(Task requirements):
Every line from the one with "Problem: In the" to the final line of the records should be printed exactly as it is, with pictures left out.
»»
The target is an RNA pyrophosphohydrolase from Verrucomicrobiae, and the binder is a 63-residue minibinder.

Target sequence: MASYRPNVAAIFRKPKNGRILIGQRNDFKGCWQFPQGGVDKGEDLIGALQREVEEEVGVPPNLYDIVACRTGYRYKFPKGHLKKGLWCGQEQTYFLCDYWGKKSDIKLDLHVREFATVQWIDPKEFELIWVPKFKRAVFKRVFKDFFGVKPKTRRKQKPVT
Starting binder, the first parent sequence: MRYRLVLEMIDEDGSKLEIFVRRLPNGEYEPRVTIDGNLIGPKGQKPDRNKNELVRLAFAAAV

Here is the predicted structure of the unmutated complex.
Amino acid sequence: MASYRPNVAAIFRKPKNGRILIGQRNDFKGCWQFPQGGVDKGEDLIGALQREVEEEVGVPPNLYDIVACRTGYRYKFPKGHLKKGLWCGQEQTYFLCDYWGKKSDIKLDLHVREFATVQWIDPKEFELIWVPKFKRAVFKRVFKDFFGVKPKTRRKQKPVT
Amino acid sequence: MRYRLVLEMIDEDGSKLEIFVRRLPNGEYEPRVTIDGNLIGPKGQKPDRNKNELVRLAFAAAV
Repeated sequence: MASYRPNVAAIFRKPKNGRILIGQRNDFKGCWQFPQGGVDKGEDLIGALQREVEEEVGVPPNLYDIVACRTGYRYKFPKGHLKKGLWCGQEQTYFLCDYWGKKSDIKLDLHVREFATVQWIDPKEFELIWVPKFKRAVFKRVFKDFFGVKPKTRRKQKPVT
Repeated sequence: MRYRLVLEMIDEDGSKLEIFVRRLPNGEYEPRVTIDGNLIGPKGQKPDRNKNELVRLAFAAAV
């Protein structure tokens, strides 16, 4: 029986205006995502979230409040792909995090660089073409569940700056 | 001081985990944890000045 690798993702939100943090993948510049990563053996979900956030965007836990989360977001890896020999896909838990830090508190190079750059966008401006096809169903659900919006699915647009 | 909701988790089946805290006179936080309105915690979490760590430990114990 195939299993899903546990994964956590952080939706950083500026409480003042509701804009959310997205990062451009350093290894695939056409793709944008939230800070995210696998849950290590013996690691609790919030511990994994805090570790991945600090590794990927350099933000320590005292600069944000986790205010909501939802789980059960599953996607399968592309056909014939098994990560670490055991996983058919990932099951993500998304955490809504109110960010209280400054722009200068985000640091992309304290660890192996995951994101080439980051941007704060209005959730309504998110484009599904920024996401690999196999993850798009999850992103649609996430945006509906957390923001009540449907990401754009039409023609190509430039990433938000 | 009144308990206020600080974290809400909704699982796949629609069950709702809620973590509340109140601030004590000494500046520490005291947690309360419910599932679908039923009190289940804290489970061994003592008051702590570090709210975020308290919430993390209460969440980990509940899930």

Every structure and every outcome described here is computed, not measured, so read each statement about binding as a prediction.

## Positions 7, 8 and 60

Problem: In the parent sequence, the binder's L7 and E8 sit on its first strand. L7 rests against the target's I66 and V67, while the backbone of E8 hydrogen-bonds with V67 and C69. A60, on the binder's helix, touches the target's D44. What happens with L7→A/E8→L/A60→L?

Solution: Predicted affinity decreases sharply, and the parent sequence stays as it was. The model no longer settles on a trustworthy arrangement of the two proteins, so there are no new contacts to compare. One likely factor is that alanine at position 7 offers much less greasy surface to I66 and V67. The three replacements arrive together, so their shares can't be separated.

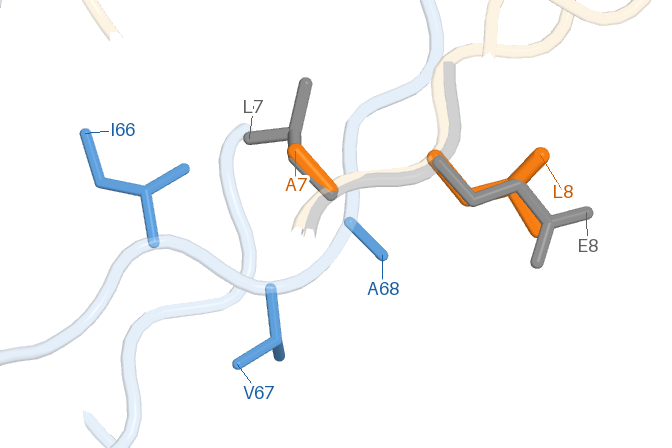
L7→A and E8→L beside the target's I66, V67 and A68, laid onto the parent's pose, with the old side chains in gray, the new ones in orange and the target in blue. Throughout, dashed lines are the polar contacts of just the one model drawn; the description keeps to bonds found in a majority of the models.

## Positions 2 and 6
««
(Task response):
Problem: In the parent sequence, the binder's L7 and E8 sit on its first strand. L7 rests against the target's I66 and V67, while the backbone of E8 hydrogen-bonds with V67 and C69. A60, on the binder's helix, touches the target's D44. What happens with L7→A/E8→L/A60→L?

Solution: Predicted affinity decreases sharply, and the parent sequence stays as it was. The model no longer settles on a trustworthy arrangement of the two proteins, so there are no new contacts to compare. One likely factor is that alanine at position 7 offers much less greasy surface to I66 and V67. The three replacements arrive together, so their shares can't be separated.

L7→A and E8→L beside the target's I66, V67 and A68, laid onto the parent's pose, with the old side chains in gray, the new ones in orange and the target in blue. Throughout, dashed lines are the polar contacts of just the one model drawn; the description keeps to bonds found in a majority of the models.

## Positions 2 and 6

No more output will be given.